- WHAT THE EXERCISE ASKS: Could you give back every record below exactly, leaving out the pictures?

[Start of Attachment]

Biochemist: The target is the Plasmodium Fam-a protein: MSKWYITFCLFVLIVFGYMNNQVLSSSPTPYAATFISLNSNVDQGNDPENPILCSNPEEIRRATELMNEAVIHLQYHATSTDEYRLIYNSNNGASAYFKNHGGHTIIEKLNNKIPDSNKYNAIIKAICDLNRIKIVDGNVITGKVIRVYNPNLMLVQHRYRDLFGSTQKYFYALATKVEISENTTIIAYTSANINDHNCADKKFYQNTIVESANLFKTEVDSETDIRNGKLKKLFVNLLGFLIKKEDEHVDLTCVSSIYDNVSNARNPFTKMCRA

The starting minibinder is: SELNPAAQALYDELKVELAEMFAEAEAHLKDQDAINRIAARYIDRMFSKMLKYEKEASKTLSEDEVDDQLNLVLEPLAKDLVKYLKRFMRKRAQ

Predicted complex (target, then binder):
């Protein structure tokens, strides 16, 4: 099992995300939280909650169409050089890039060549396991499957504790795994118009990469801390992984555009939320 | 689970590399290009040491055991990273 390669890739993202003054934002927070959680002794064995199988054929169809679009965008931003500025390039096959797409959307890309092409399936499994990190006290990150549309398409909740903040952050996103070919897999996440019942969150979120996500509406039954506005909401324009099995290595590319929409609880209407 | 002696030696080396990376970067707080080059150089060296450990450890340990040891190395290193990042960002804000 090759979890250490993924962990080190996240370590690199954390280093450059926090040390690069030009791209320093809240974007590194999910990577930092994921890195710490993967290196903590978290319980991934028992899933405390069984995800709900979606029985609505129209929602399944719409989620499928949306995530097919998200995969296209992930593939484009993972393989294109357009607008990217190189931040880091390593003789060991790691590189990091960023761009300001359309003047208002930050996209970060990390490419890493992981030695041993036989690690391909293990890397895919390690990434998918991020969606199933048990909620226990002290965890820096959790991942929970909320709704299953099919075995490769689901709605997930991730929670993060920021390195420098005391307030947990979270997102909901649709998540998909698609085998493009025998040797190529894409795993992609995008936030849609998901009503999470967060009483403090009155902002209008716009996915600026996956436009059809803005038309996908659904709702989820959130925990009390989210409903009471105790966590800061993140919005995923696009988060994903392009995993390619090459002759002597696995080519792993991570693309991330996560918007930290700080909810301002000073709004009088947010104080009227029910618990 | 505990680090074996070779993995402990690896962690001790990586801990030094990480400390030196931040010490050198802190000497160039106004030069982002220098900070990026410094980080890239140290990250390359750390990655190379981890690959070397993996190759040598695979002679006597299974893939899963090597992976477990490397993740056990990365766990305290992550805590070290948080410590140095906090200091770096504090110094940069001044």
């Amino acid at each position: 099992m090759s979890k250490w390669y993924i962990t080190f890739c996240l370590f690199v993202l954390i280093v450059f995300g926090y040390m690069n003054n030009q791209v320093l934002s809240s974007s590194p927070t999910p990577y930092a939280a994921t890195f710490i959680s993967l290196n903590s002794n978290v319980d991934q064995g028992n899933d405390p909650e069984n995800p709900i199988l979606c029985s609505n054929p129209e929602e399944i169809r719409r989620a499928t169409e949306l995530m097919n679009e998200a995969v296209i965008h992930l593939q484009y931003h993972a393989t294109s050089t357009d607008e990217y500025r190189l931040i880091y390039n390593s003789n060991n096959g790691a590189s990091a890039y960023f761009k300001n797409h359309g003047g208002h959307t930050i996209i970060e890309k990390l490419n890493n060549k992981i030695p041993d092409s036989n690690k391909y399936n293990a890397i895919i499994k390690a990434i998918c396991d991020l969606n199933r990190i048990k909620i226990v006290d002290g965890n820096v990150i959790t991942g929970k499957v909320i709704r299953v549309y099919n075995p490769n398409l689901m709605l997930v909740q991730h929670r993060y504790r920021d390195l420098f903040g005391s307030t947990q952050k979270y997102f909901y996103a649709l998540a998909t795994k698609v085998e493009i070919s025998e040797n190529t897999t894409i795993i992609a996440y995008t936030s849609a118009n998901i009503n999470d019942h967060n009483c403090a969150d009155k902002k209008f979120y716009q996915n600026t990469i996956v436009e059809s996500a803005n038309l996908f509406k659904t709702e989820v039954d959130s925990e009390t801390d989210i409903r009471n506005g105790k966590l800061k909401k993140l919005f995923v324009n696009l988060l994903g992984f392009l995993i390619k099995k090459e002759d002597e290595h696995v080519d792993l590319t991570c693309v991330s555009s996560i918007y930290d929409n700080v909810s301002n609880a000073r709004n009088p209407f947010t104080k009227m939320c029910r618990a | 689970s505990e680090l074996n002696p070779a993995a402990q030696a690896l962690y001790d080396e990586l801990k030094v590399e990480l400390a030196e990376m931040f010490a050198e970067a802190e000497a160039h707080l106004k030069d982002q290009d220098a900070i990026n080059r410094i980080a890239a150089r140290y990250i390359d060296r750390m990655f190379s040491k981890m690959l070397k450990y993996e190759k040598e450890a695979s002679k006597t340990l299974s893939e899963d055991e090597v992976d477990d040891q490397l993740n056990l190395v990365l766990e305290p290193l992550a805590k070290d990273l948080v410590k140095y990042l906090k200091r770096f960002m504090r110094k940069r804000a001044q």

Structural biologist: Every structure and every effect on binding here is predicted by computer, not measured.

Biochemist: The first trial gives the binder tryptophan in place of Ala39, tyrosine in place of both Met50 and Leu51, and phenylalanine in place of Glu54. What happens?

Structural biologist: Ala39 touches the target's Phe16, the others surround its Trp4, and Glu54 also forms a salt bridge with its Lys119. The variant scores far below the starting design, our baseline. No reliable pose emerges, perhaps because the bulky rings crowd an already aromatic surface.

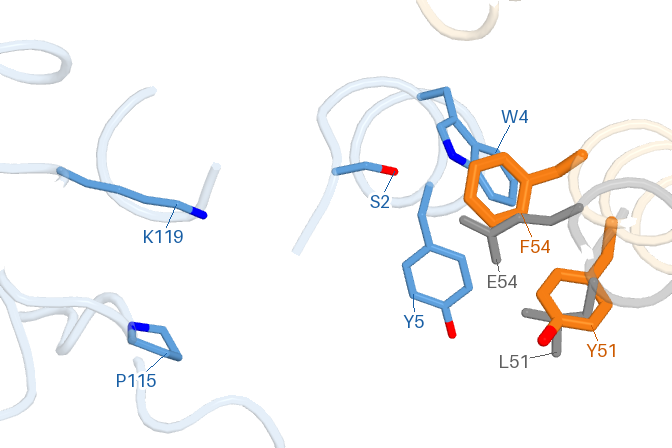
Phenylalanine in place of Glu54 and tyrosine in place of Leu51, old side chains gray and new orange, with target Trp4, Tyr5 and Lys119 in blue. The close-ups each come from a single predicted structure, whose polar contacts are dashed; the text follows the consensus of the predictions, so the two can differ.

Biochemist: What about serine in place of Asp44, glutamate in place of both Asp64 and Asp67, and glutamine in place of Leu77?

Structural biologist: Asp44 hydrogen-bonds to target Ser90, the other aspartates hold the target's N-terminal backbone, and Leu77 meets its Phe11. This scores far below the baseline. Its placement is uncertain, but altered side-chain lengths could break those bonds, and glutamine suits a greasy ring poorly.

[End of Attachment]

- EXERCISE OUTPUT:
Biochemist: The target is the Plasmodium Fam-a protein: MSKWYITFCLFVLIVFGYMNNQVLSSSPTPYAATFISLNSNVDQGNDPENPILCSNPEEIRRATELMNEAVIHLQYHATSTDEYRLIYNSNNGASAYFKNHGGHTIIEKLNNKIPDSNKYNAIIKAICDLNRIKIVDGNVITGKVIRVYNPNLMLVQHRYRDLFGSTQKYFYALATKVEISENTTIIAYTSANINDHNCADKKFYQNTIVESANLFKTEVDSETDIRNGKLKKLFVNLLGFLIKKEDEHVDLTCVSSIYDNVSNARNPFTKMCRA

The starting minibinder is: SELNPAAQALYDELKVELAEMFAEAEAHLKDQDAINRIAARYIDRMFSKMLKYEKEASKTLSEDEVDDQLNLVLEPLAKDLVKYLKRFMRKRAQ

Predicted complex (target, then binder):
């Protein structure tokens, strides 16, 4: 099992995300939280909650169409050089890039060549396991499957504790795994118009990469801390992984555009939320 | 689970590399290009040491055991990273 390669890739993202003054934002927070959680002794064995199988054929169809679009965008931003500025390039096959797409959307890309092409399936499994990190006290990150549309398409909740903040952050996103070919897999996440019942969150979120996500509406039954506005909401324009099995290595590319929409609880209407 | 002696030696080396990376970067707080080059150089060296450990450890340990040891190395290193990042960002804000 090759979890250490993924962990080190996240370590690199954390280093450059926090040390690069030009791209320093809240974007590194999910990577930092994921890195710490993967290196903590978290319980991934028992899933405390069984995800709900979606029985609505129209929602399944719409989620499928949306995530097919998200995969296209992930593939484009993972393989294109357009607008990217190189931040880091390593003789060991790691590189990091960023761009300001359309003047208002930050996209970060990390490419890493992981030695041993036989690690391909293990890397895919390690990434998918991020969606199933048990909620226990002290965890820096959790991942929970909320709704299953099919075995490769689901709605997930991730929670993060920021390195420098005391307030947990979270997102909901649709998540998909698609085998493009025998040797190529894409795993992609995008936030849609998901009503999470967060009483403090009155902002209008716009996915600026996956436009059809803005038309996908659904709702989820959130925990009390989210409903009471105790966590800061993140919005995923696009988060994903392009995993390619090459002759002597696995080519792993991570693309991330996560918007930290700080909810301002000073709004009088947010104080009227029910618990 | 505990680090074996070779993995402990690896962690001790990586801990030094990480400390030196931040010490050198802190000497160039106004030069982002220098900070990026410094980080890239140290990250390359750390990655190379981890690959070397993996190759040598695979002679006597299974893939899963090597992976477990490397993740056990990365766990305290992550805590070290948080410590140095906090200091770096504090110094940069001044």
């Amino acid at each position: 099992m090759s979890k250490w390669y993924i962990t080190f890739c996240l370590f690199v993202l954390i280093v450059f995300g926090y040390m690069n003054n030009q791209v320093l934002s809240s974007s590194p927070t999910p990577y930092a939280a994921t890195f710490i959680s993967l290196n903590s002794n978290v319980d991934q064995g028992n899933d405390p909650e069984n995800p709900i199988l979606c029985s609505n054929p129209e929602e399944i169809r719409r989620a499928t169409e949306l995530m097919n679009e998200a995969v296209i965008h992930l593939q484009y931003h993972a393989t294109s050089t357009d607008e990217y500025r190189l931040i880091y390039n390593s003789n060991n096959g790691a590189s990091a890039y960023f761009k300001n797409h359309g003047g208002h959307t930050i996209i970060e890309k990390l490419n890493n060549k992981i030695p041993d092409s036989n690690k391909y399936n293990a890397i895919i499994k390690a990434i998918c396991d991020l969606n199933r990190i048990k909620i226990v006290d002290g965890n820096v990150i959790t991942g929970k499957v909320i709704r299953v549309y099919n075995p490769n398409l689901m709605l997930v909740q991730h929670r993060y504790r920021d390195l420098f903040g005391s307030t947990q952050k979270y997102f909901y996103a649709l998540a998909t795994k698609v085998e493009i070919s025998e040797n190529t897999t894409i795993i992609a996440y995008t936030s849609a118009n998901i009503n999470d019942h967060n009483c403090a969150d009155k902002k209008f979120y716009q996915n600026t990469i996956v436009e059809s996500a803005n038309l996908f509406k659904t709702e989820v039954d959130s925990e009390t801390d989210i409903r009471n506005g105790k966590l800061k909401k993140l919005f995923v324009n696009l988060l994903g992984f392009l995993i390619k099995k090459e002759d002597e290595h696995v080519d792993l590319t991570c693309v991330s555009s996560i918007y930290d929409n700080v909810s301002n609880a000073r709004n009088p209407f947010t104080k009227m939320c029910r618990a | 689970s505990e680090l074996n002696p070779a993995a402990q030696a690896l962690y001790d080396e990586l801990k030094v590399e990480l400390a030196e990376m931040f010490a050198e970067a802190e000497a160039h707080l106004k030069d982002q290009d220098a900070i990026n080059r410094i980080a890239a150089r140290y990250i390359d060296r750390m990655f190379s040491k981890m690959l070397k450990y993996e190759k040598e450890a695979s002679k006597t340990l299974s893939e899963d055991e090597v992976d477990d040891q490397l993740n056990l190395v990365l766990e305290p290193l992550a805590k070290d990273l948080v410590k140095y990042l906090k200091r770096f960002m504090r110094k940069r804000a001044q």

Structural biologist: Every structure and every effect on binding here is predicted by computer, not measured.

Biochemist: The first trial gives the binder tryptophan in place of Ala39, tyrosine in place of both Met50 and Leu51, and phenylalanine in place of Glu54. What happens?

Structural biologist: Ala39 touches the target's Phe16, the others surround its Trp4, and Glu54 also forms a salt bridge with its Lys119. The variant scores far below the starting design, our baseline. No reliable pose emerges, perhaps because the bulky rings crowd an already aromatic surface.

Phenylalanine in place of Glu54 and tyrosine in place of Leu51, old side chains gray and new orange, with target Trp4, Tyr5 and Lys119 in blue. The close-ups each come from a single predicted structure, whose polar contacts are dashed; the text follows the consensus of the predictions, so the two can differ.

Biochemist: What about serine in place of Asp44, glutamate in place of both Asp64 and Asp67, and glutamine in place of Leu77?

Structural biologist: Asp44 hydrogen-bonds to target Ser90, the other aspartates hold the target's N-terminal backbone, and Leu77 meets its Phe11. This scores far below the baseline. Its placement is uncertain, but altered side-chain lengths could break those bonds, and glutamine suits a greasy ring poorly.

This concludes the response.